In this way, the processes of French cinema, as well as its results, forever changed the happiness of the film industry.
For many budding moviegoers, French films represent a high step in the fandom of cinema. In the popular mind, it is the most haughty of movie cultures, steeped in philosophy, cutting-edge structures, and impenetrable characters. In other words, for most mainstream audiences, 'French' is code for 'pretentious'.
But the truth is that few countries can claim to have exerted such a strong and constant influence on the global cinema as France.
And sure, many of them can be difficult for non-academics to comprehend, however once you begin to delve into the history of French cinema, you'll discover delights unlike any found anywhere else in world cinema.
Check out our list of five must-see movies of the French cinema.
Paris our appartient (1961)
Jacques rivette, one of the original critics-turned-filmmakers who helped fuel the French New Wave, he began shooting his first feature film in 1958, long before the film revolution officially began with The 400 Blows and Breathless.
Finally released in 1961, the rich and mysterious Paris Belongs to Us it offers some of the radical flavor that would come to define the movement, with a particularly clingy edge.
The film follows a young literature student (betty schneider) who befriends members of a loose group of twenty-somethings in Paris, united by the apparent suicide of an acquaintance.
Imbued with a lingering disillusionment after the Segunda Guerra Mundial, while evidencing the joy and fascination with theatrical performance and conspiracy that would become the director's hallmark, Paris Belongs to Us it marked the provocative beginning of a brilliant career as a director.
The Children of Paradise (1943)
In the rich literary romance of Marcel Carné In 1945, four men battle for the affections of one woman, the troubled sphinx-like Garence (Arletty regular card).
Ethereal and delicately cinematic touches add up to a film that is content to let a dazzling and witty screenplay of Jacques Prévert, sumptuous scenery and exceptional performers give fiction its lifeblood.
The Passion of Joan of Arc (1928)
Dreyer's most universally acclaimed masterpiece remains one of the most staggeringly intense films ever made.
It deals only with the final stages of Joan's trial and execution and consists almost exclusively of close-ups: hands, robes, crosses, metal bars, and (above all) faces.
The face we see the most is, naturally, Falconetti's as Joan, and it's hard to imagine a performer who shows physical anguish and spiritual exaltation more palpably.

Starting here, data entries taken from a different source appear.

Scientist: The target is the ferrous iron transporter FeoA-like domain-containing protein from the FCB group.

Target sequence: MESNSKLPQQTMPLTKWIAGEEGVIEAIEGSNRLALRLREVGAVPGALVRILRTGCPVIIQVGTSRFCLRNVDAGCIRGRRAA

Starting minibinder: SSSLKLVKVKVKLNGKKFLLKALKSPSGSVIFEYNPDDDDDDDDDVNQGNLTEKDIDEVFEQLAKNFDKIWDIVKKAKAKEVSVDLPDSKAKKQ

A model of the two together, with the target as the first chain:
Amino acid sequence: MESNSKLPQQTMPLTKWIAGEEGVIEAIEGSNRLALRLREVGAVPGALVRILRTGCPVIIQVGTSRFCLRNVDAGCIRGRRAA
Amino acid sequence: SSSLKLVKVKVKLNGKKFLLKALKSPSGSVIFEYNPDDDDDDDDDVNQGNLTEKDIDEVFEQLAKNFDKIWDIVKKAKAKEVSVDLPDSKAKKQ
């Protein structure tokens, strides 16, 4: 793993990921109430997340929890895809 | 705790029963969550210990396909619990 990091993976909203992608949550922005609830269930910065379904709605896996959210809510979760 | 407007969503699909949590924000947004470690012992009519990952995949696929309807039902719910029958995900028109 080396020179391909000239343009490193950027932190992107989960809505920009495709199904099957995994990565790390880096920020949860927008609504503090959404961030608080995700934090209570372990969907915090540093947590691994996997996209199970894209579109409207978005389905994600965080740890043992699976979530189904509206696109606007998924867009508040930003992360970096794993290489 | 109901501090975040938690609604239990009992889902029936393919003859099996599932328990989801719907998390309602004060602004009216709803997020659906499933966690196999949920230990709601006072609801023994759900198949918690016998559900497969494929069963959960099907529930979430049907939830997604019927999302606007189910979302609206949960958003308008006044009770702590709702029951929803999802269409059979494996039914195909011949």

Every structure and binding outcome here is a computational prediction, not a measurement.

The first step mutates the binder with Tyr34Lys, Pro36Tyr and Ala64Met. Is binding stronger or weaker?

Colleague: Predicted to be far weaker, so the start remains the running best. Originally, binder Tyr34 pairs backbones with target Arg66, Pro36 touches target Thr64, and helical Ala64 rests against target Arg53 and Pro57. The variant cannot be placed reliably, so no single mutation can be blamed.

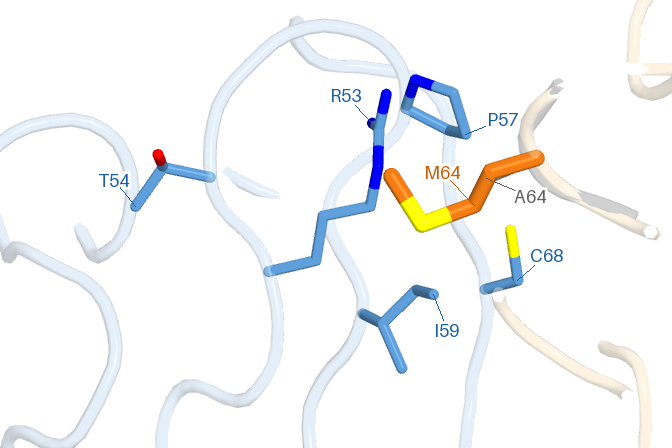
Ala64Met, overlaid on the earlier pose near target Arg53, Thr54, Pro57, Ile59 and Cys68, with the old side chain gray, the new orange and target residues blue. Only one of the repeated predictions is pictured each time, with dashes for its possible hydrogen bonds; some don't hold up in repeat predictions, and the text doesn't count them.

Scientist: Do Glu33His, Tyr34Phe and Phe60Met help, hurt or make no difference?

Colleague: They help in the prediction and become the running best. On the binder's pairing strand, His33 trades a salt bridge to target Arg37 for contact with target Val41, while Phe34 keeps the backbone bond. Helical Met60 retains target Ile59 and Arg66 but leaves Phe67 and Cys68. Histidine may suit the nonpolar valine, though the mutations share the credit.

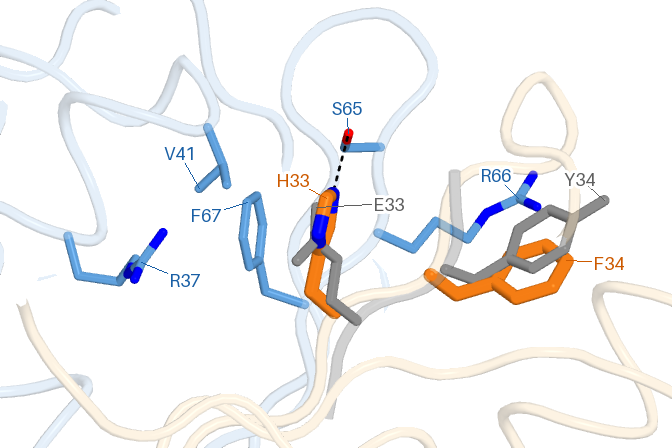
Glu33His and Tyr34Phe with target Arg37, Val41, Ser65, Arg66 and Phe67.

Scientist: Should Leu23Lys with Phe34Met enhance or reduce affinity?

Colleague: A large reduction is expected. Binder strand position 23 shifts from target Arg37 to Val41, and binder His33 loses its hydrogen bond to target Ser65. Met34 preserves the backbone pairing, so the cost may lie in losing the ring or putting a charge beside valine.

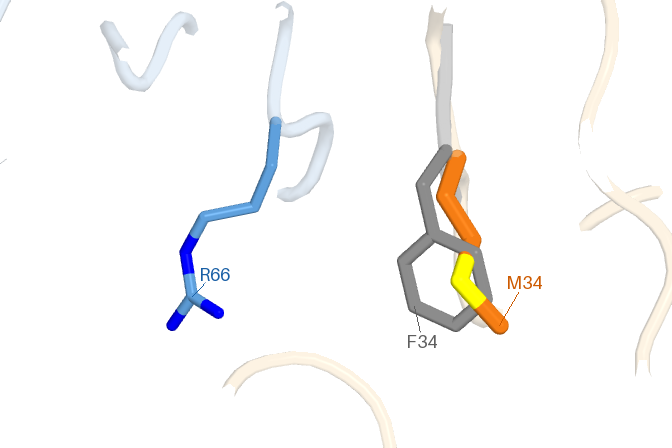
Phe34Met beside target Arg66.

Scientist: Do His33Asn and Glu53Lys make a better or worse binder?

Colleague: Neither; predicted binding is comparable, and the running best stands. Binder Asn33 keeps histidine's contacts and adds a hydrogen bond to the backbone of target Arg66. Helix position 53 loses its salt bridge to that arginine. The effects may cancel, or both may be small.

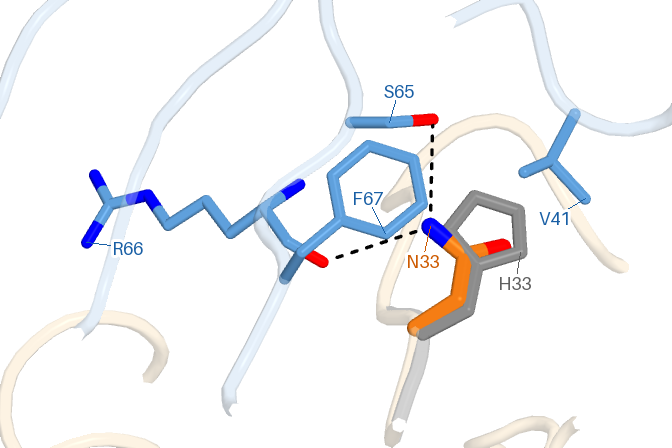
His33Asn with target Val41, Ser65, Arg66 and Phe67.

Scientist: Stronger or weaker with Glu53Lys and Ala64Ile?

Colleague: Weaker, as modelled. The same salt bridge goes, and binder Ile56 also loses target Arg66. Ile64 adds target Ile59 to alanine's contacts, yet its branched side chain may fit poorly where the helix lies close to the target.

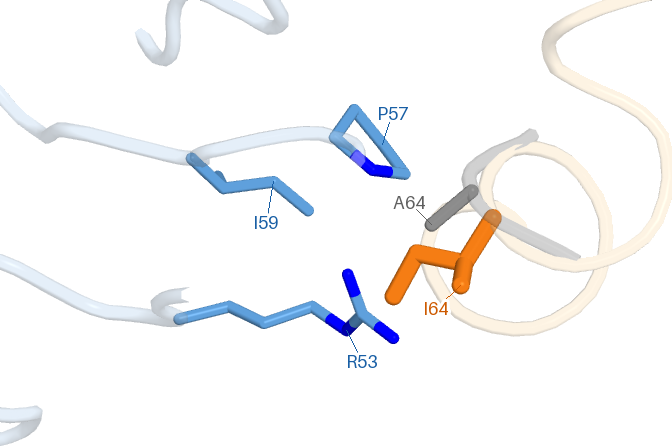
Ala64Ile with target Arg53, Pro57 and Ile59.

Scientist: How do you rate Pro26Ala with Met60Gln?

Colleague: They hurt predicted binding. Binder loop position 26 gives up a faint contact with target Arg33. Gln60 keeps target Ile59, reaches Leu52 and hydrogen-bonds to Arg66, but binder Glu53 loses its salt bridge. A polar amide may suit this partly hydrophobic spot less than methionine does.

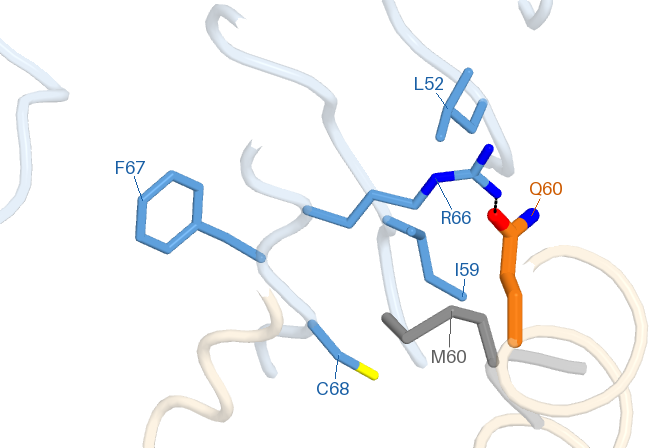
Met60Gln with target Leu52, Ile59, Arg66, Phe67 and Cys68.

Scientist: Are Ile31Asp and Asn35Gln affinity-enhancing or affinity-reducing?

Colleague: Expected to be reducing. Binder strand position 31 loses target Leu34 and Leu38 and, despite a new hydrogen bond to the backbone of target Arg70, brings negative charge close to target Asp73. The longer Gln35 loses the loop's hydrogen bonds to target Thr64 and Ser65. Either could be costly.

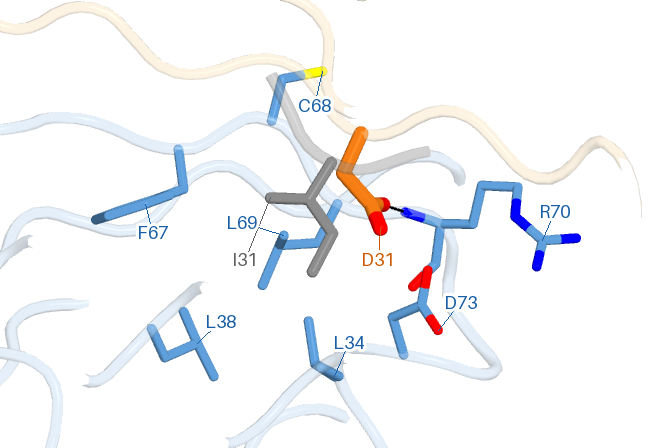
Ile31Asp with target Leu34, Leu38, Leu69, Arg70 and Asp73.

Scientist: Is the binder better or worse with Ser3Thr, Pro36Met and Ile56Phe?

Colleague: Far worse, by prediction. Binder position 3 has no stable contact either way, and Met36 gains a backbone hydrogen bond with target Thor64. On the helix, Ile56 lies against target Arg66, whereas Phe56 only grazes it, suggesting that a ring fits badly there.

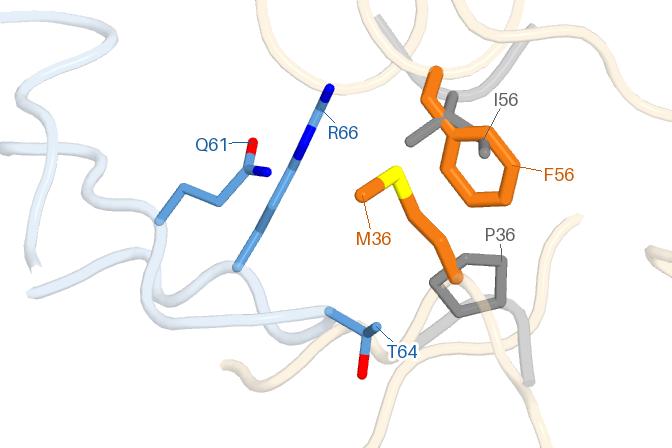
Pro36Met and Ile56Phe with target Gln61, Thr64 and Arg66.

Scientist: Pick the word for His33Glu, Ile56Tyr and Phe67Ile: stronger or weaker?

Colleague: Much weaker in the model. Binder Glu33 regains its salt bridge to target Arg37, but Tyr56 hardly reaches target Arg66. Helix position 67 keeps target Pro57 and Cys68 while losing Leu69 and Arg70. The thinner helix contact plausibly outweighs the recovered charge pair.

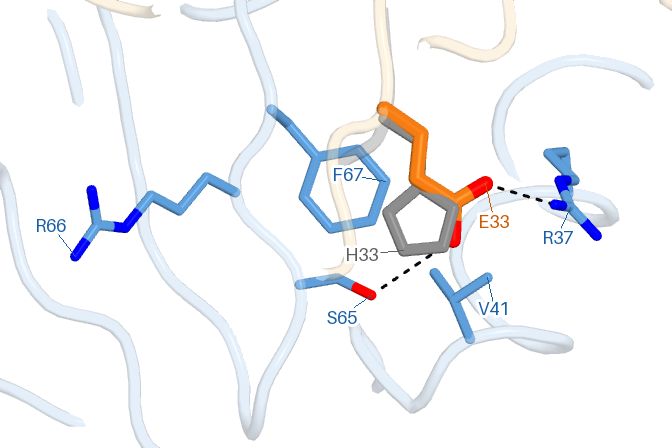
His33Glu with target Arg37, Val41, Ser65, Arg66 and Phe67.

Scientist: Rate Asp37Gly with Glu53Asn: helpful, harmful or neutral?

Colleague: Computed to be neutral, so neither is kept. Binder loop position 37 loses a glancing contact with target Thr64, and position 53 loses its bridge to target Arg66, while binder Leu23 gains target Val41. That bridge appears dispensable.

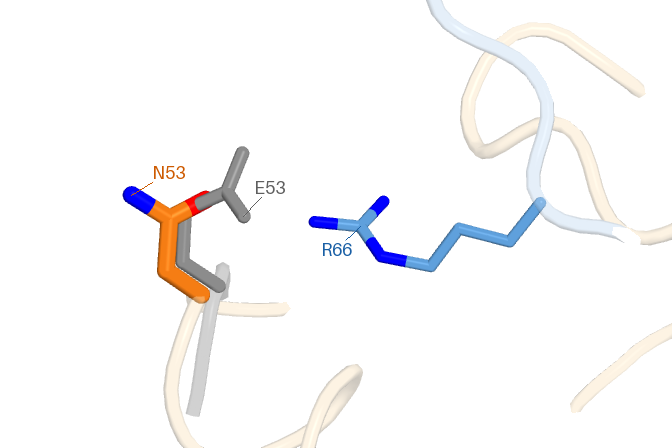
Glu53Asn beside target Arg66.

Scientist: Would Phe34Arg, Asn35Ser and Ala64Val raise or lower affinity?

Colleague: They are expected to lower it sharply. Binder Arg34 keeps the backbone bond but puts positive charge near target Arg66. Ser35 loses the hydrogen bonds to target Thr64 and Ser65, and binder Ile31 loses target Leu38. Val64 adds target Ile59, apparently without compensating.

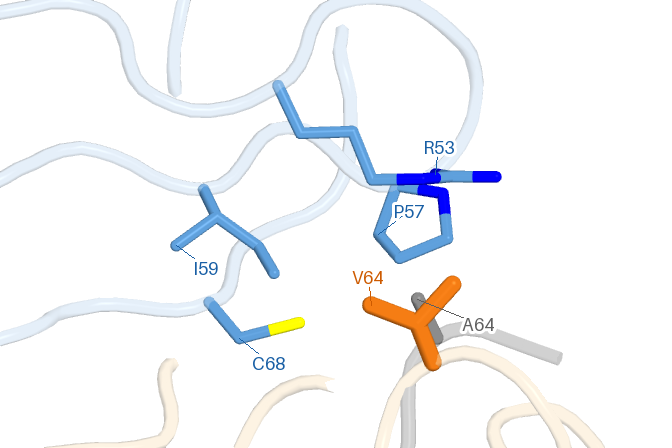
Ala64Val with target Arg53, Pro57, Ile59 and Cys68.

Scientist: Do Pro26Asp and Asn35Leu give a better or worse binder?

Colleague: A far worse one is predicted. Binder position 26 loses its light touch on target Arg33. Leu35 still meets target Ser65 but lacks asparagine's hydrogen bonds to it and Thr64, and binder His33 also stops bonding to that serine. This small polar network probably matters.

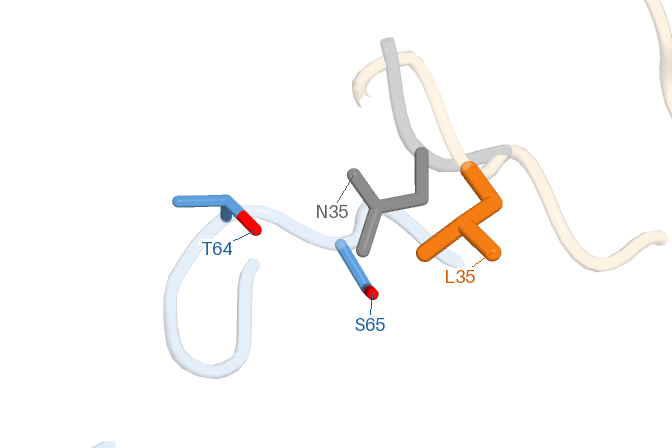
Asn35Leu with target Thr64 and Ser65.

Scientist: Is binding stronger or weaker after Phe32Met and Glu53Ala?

Dreyer encloses this austere and infinitely expressive face with other characters and settings that are equally devoid of decoration and equally direct in conveying both material and metaphysical essences.
The entire film is less shaped by light than carved in stone: it's masterful cinema and almost unbearably moving.
Band of Outsiders (1964)
Four years after opening Breathless, Jean-Luc Godard reinvented the gangster movie even more radically with Band of Outsiders (Bande à part).
In it, two restless young people (Sami frey y Claude Brasseur) recruit the object of their fantasies (Anna Karina) to help them commit a robbery in their own home.
This jewel of the French New WaveBold and wildly entertaining, it is at once sentimental and carefree, effervescently romantic and melancholic, and features some of Godard's most memorable pieces, including the headlong run through the Louvre and Madison's unwavering dance sequence.
Amelie (2001)
Arguably the quintessential subtitled movie for people who don't like subtitled movies, and arguably in contention with 'Cinema Paradiso' for that title.
The rose-tinted Parisian romance of Jean Pierre Jeunet is probably the role for which the actress Audrey Tautou She will be remembered until the day she dies.
The film is all the more interesting for still being a one-of-a-kind eccentric that feels like the product of its writer-director's unique sensibilities and worldview.
Reliving it today, you'll find that it still has the same strengths: the experience of watching is like being swept away by a tidal wave of cheeky jokes and bizarre observations.